Your problem is your query:
SELECT * FROM `transactions`
As your data set gets bigger, this will take longer to load and require more memory to store it. Rather determine what data you need specifically. If it's for a particular user:
SELECT SUM(points) FROM `transactions` WHERE Recipient_ID=[x]
Or if you want all the sums for all your students:
SELECT Recipient_ID, SUM(points) AS Total_Points FROM `transactions` GROUP BY Recipient_ID;
To speed up selections on a particular field you can add an index for that field. This will speed up the selections, especially as the table grows.
ALTER TABLE `transactions` ADD INDEX Recipient_ID (Recipient_ID);
Or if you want to display a paginated list of all the entries in transactions:
SELECT * FROM `transactions` LIMIT [page*num_records_per_page],[num_records_per_page];
e.g.: SELECT * FROM `transactions` LIMIT 0,25 ORDER BY Datetime; # First 25 records
Adding to Tom's suggestion, you may want to consider normalizing your database further. I assume you now have 3 tables:
students (id, name, ...)
staff (id, name, ...)
transactions (id, student_id, staff_id, points, date, reason)
A more normalized form uses more tables with less data:
students (id, name, ...)
staff (id, name, ...)
transactions (id, staff_id, points, date, reason)
transactions_students (transaction_id, student_id)

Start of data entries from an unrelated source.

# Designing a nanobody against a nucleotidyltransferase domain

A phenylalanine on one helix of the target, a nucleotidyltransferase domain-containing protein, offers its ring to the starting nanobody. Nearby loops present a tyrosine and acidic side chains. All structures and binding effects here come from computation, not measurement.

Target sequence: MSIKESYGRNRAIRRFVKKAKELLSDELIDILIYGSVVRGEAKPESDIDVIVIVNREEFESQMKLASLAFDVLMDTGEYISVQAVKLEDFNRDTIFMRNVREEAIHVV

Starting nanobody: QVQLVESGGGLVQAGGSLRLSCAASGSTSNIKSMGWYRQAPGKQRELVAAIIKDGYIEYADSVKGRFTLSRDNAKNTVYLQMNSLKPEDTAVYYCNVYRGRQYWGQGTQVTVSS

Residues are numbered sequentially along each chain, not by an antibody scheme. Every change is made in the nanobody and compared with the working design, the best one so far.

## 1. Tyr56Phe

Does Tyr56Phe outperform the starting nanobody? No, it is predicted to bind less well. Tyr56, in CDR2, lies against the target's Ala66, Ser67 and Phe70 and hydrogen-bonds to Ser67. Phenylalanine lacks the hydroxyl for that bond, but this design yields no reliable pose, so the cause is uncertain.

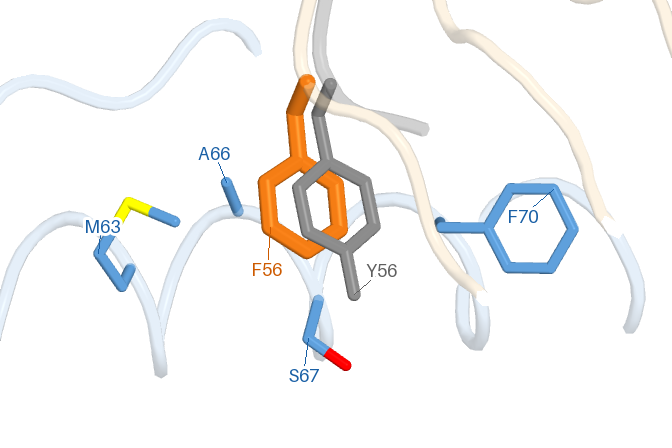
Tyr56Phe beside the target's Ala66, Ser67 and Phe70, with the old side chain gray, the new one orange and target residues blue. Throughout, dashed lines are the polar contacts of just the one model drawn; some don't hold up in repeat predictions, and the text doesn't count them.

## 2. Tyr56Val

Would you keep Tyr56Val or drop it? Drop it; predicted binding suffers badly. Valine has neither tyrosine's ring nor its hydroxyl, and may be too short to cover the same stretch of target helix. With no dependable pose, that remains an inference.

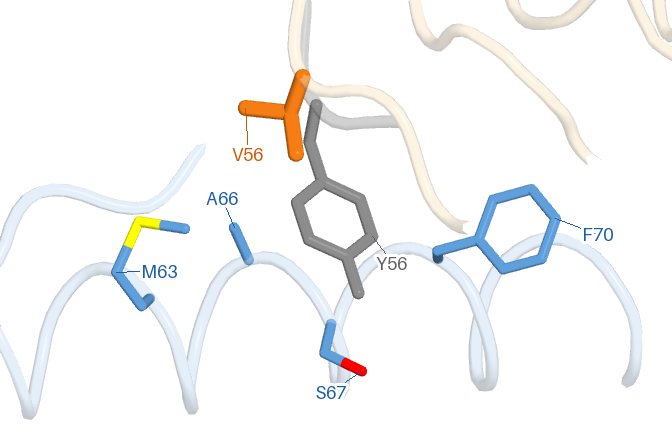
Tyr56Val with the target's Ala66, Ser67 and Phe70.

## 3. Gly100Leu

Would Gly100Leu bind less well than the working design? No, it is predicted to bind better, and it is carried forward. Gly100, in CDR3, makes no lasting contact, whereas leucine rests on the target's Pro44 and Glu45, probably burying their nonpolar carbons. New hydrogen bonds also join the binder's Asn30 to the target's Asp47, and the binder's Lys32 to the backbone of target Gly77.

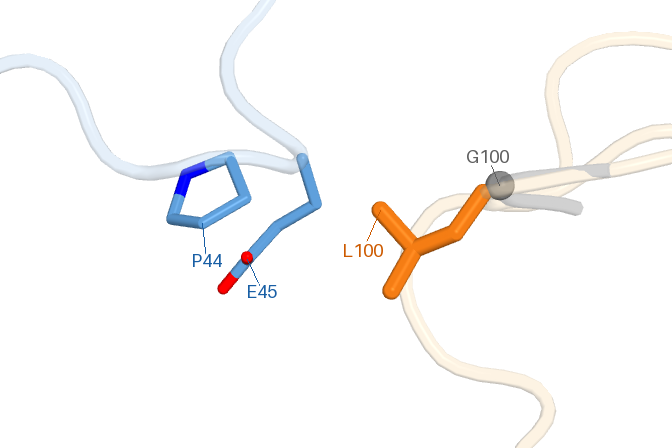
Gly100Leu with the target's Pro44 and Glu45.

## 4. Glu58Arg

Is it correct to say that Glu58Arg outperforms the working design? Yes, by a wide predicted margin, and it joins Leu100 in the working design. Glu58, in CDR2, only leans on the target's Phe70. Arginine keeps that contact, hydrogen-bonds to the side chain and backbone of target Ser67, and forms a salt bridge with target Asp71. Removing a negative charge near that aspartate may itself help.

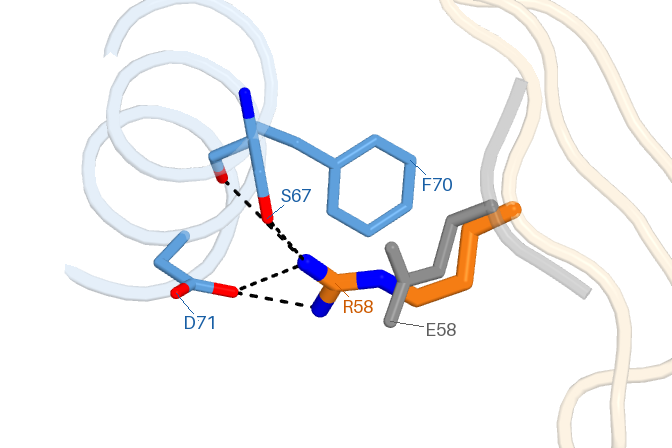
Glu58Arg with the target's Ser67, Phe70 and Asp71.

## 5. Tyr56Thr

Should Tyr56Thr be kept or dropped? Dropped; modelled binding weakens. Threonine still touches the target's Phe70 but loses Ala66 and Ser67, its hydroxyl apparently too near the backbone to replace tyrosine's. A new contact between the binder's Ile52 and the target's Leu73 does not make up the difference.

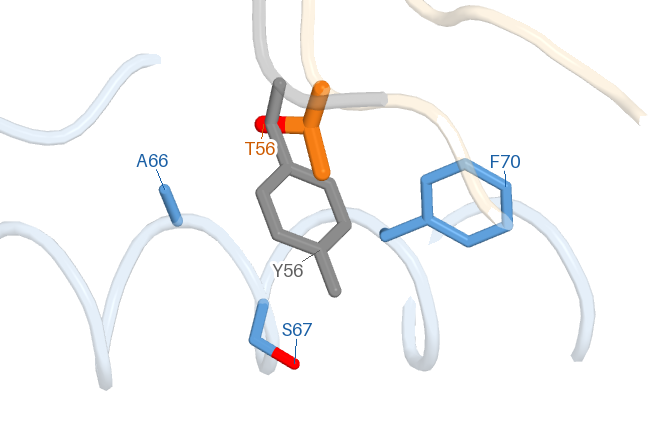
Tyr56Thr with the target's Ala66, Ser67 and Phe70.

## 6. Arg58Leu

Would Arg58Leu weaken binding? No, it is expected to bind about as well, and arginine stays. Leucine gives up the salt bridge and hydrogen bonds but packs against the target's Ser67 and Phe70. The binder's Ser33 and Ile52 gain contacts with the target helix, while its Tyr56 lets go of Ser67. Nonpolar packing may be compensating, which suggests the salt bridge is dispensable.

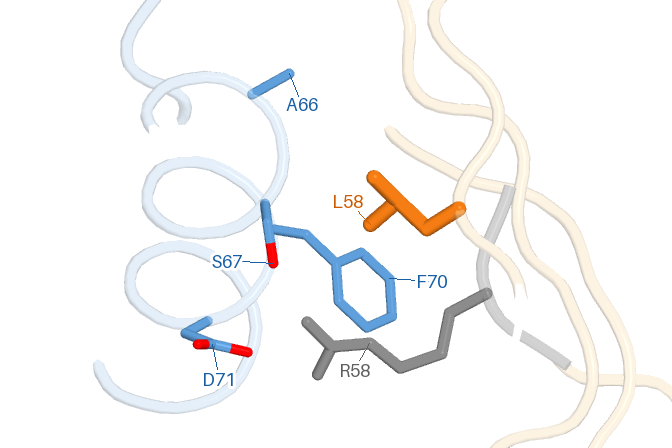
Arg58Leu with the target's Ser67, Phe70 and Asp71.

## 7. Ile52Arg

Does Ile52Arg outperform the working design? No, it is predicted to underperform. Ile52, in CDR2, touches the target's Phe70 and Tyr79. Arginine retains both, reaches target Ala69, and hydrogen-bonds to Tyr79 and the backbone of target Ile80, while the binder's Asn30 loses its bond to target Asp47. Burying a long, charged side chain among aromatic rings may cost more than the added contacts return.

Adding a transaction then becomes a two-step process: First you create one transaction record, and then you insert multiple records into transactions_students, each one linking the transaction to one student. Note that you can create a view that behaves exactly like the original denormalized table for selecting, something like:
CREATE VIEW vw_transactions AS SELECT transactions.*, transactions_students.student_id FROM transactions INNER JOIN transactions_students WHERE transactions_students.transaction_id = transactions.id
This will drastically reduce the number of records in the transactions table, and it avoids storing the date and the reason redunantly. The downside is that linking transactions to students requires one extra join - but if you have your foreign keys and indexes set up properly, this doesn't have to be a problem at all.
I'd index the Recipient_ID so you can search for 1 person specifically at any given point or at least be able to GROUP your data more effectively. If you do opt to group by category_id then i'd add a seperate or combined index to category_id too.
The second suggestion would be to GROUP and AGGREGATE your data on the fly. For example:
SELECT Recipient_ID, Category_ID, SUM(points) FROM transactions GROUP BY Recipient_ID, Category_ID
These two suggestions should dramatically upgrade your performance because instead of calculating the total points for your students on the PHP/JS side, you will do it directly on the database.